Notably, Commissioner Lee’s speech looks ahead at new topics for required SEC disclosures and the related structured reporting of them. Specifically, she discusses the introduction of mandatory ESG disclosures. This initiative would be novel territory for the SEC. To date, the SEC’s XBRL mandate has been focused on the types of financial disclosure that already existed in non-structured ways. The new ESG disclosures that the commissioner envisions would give the SEC the opportunity to develop disclosure requirements and their structured format at the same time. “Instead of an ex post facto application of structuring requirements, the two could develop in tandem.”

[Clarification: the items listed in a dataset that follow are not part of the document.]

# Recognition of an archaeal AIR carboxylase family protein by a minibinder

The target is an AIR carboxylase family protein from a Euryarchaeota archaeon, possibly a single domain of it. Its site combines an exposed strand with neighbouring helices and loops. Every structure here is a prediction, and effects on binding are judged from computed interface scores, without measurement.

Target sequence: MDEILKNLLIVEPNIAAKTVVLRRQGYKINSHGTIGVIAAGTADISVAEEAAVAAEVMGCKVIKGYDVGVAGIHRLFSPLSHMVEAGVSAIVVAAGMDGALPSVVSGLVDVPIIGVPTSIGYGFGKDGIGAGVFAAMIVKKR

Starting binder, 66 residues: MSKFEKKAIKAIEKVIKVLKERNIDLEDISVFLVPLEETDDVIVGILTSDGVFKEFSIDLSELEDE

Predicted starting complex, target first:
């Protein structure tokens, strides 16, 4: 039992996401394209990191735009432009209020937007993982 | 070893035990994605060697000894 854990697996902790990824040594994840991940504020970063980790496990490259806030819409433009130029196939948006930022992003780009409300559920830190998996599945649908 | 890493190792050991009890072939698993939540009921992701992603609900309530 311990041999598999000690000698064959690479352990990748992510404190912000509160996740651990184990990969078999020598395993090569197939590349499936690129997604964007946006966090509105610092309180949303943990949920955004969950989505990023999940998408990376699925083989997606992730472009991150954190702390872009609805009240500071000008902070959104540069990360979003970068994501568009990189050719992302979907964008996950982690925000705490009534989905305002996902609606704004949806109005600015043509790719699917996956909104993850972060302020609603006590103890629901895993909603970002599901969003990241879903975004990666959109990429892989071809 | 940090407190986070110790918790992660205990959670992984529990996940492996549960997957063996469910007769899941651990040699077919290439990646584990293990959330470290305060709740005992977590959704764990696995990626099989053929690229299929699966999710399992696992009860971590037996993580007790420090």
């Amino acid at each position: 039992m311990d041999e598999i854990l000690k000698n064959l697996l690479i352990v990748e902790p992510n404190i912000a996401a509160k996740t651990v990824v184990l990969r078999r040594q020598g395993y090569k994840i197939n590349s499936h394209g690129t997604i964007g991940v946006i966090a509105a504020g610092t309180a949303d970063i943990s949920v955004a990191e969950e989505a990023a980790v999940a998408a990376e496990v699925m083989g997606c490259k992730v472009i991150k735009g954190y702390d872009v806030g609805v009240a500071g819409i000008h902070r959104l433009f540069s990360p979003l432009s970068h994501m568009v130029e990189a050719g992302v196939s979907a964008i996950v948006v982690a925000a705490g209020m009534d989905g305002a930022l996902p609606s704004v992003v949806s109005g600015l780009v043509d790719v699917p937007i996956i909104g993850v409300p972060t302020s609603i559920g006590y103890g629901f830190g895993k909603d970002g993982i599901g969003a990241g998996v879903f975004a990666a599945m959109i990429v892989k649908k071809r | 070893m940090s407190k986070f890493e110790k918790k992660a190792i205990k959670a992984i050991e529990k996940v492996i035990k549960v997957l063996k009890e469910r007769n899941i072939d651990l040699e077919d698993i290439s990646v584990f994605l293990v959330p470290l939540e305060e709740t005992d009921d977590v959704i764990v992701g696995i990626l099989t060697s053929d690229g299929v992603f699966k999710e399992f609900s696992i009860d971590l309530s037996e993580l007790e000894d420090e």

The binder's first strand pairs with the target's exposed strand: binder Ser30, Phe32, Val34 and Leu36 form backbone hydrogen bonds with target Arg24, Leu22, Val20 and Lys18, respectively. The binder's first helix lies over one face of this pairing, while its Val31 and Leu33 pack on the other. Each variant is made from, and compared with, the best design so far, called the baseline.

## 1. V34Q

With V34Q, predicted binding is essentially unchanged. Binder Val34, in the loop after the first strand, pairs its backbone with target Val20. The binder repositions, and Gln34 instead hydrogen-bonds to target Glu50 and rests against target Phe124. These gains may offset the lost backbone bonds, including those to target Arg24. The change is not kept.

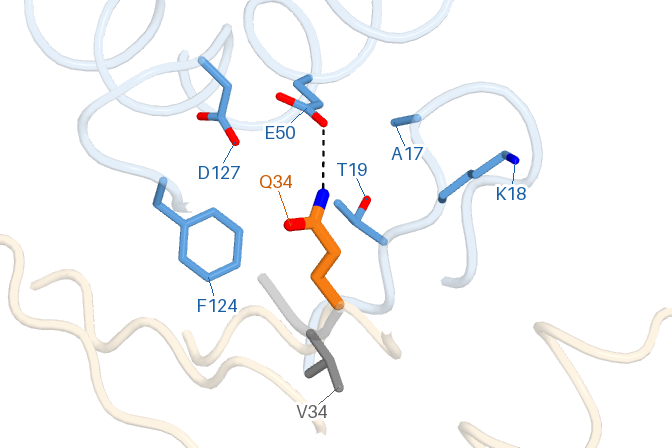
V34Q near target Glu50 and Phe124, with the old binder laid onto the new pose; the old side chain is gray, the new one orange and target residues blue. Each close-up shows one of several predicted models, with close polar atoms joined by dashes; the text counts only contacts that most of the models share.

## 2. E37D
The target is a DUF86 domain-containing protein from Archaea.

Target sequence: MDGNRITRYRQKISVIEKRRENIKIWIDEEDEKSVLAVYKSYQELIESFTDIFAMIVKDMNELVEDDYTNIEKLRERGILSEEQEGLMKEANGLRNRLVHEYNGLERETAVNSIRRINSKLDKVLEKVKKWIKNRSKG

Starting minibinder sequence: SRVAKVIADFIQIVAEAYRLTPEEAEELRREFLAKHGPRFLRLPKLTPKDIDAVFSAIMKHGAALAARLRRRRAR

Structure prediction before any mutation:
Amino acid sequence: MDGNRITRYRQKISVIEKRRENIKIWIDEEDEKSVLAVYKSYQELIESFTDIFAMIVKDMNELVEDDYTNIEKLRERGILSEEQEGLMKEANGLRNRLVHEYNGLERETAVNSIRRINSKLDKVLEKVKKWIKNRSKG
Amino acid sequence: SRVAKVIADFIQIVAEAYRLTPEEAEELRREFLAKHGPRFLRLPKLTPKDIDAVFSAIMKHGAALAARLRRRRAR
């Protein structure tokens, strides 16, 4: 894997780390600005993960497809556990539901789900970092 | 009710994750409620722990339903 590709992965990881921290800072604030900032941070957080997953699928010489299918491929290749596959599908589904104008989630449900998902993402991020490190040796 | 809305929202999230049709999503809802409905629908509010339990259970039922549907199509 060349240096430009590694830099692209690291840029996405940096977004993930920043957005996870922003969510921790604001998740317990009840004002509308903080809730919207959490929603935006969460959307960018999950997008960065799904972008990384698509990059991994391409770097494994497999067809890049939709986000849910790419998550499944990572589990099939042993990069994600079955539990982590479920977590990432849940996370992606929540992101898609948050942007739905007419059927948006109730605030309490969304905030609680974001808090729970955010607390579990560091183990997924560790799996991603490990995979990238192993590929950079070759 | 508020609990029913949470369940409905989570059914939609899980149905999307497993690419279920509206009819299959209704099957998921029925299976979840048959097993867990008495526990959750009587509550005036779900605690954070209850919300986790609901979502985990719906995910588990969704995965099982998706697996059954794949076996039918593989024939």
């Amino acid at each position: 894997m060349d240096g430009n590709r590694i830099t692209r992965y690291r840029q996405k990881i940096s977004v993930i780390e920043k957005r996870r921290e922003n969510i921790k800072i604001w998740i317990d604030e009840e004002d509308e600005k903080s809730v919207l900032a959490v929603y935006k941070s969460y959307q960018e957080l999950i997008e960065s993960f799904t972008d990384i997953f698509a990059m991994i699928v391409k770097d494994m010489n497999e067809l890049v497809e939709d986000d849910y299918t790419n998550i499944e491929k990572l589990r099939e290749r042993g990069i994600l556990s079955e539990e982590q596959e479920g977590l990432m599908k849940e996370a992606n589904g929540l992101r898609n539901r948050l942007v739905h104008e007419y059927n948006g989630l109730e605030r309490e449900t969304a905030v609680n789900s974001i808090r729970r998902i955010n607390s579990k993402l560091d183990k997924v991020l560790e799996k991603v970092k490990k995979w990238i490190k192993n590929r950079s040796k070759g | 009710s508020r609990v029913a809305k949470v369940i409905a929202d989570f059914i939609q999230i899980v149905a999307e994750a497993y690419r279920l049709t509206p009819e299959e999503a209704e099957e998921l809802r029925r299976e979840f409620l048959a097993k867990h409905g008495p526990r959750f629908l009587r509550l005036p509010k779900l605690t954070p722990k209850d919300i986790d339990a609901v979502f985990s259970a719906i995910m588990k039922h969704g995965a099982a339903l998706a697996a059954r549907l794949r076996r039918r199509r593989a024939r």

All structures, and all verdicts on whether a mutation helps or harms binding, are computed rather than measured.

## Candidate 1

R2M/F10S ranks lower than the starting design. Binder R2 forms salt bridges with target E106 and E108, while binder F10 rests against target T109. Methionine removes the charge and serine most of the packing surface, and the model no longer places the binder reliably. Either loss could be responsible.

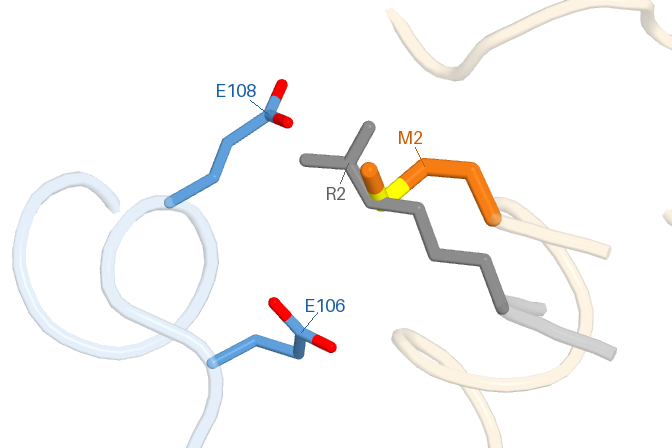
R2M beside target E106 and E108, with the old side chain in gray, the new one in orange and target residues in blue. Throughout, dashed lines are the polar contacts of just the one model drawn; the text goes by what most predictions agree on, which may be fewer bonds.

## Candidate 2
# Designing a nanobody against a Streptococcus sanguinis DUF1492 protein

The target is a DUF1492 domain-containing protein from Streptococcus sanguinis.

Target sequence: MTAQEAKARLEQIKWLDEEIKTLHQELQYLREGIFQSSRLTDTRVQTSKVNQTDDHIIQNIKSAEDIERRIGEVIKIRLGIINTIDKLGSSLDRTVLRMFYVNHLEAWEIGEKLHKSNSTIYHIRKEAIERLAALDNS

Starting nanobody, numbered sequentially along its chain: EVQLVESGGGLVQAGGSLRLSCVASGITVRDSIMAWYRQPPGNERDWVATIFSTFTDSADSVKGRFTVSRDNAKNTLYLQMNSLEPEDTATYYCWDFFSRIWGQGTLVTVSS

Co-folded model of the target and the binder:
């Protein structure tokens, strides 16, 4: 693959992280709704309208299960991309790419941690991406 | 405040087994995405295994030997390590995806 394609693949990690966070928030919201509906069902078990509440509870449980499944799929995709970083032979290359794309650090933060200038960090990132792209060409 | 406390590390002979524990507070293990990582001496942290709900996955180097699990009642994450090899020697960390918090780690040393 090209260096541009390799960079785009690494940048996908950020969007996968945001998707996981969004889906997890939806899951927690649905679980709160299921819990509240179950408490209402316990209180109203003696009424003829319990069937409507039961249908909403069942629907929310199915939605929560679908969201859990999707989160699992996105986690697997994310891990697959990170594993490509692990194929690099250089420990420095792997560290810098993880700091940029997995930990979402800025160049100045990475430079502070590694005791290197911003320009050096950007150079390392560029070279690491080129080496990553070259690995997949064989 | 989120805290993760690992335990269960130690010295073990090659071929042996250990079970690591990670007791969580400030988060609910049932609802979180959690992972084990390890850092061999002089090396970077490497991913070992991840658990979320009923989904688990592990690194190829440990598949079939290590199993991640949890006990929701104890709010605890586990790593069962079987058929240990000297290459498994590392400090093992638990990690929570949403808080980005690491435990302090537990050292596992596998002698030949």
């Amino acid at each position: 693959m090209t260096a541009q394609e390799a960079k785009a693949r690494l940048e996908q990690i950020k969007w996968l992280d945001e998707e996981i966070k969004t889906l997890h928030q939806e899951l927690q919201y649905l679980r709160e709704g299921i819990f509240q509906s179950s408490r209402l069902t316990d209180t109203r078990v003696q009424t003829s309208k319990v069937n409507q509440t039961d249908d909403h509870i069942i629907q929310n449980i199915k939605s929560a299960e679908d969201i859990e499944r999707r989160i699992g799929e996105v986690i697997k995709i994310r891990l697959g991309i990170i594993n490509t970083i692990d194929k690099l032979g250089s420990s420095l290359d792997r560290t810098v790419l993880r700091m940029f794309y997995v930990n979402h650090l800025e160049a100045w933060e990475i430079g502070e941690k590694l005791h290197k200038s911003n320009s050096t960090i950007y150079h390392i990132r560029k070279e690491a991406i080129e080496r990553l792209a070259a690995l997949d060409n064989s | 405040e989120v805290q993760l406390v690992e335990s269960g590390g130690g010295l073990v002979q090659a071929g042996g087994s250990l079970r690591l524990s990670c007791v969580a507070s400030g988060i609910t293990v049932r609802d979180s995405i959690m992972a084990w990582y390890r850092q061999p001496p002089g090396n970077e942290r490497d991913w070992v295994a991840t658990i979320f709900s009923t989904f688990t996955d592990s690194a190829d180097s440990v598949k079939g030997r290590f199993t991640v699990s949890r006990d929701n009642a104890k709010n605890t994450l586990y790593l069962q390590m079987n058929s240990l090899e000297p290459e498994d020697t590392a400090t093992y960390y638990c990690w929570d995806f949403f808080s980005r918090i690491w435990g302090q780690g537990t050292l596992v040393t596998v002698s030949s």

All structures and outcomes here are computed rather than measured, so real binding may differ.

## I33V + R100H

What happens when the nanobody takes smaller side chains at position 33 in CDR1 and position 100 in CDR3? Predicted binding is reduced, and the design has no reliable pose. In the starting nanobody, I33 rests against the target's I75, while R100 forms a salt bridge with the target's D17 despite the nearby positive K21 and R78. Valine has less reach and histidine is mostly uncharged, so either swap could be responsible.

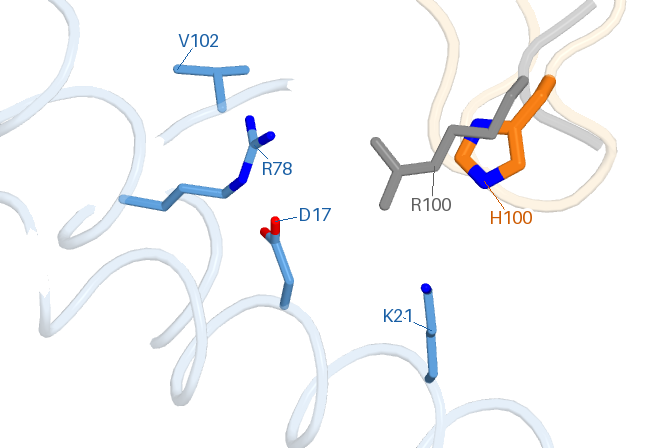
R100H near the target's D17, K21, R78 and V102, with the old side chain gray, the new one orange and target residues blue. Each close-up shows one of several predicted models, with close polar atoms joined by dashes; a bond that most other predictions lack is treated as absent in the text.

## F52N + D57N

She emphasizes that “climate and other ESG-related metrics are of ever-increasing importance to investors, surpassing even traditional financial statement metrics for many.” Yet for the most part, ESG disclosure requirements remain neither required nor standardized, so “developing standardized climate and ESG disclosure requirements should be a top priority for the Commission. As we consider this, we should also consider how to make the data disclosed under such requirements as usable as possible, including through tagging requirements.”
This subject is a topic of interest for Ms. Lee. In another recent speech, Playing the Long Game: The Intersection of Climate Change Risk and Financial Regulation, she envisioned corporate disclosure on major financial risks presented by climate change. Where should the SEC start? Her vision is clear: “Data. All policy should proceed from a foundation and clear-eyed analysis of accurate, reliable data.” Next comes consistent standardized disclosure. “The SEC should work with market participants toward a disclosure regime specifically tailored to ensure that financial institutions produce standardized, comparable, and reliable disclosure of their exposure to climate risks,” she concluded.
XBRL errors and needless extensions may warrant third-party audits
Commissioner Lee reiterates the SEC’s longstanding emphasis on accurate XBRL tagging and error prevention. Research indicates that material errors in SEC-filing data, including mistakes in XBRL tagging, are likely to be especially problematic for investors in areas such as revenues, net income, and assets. In addition, the commissioner observes, overuse of custom XBRL tags continues to hinder comparability of financial disclosures.
To help improve XBRL quality, some observers suggest that auditors should also be responsible for checking XBRL tags. While the SEC has “specifically declined to require any auditor assurance related to XBRL or even transparency around any auditor involvement,” Ms. Lee observes, it may be appropriate to “revisit the issue of third-party verification, including whether in an Inline environment, review of the tags should be part of the audit.” [Editor’s Note: With President Biden’s nomination of Gary Gensler to chair the SEC, these priorities may change.]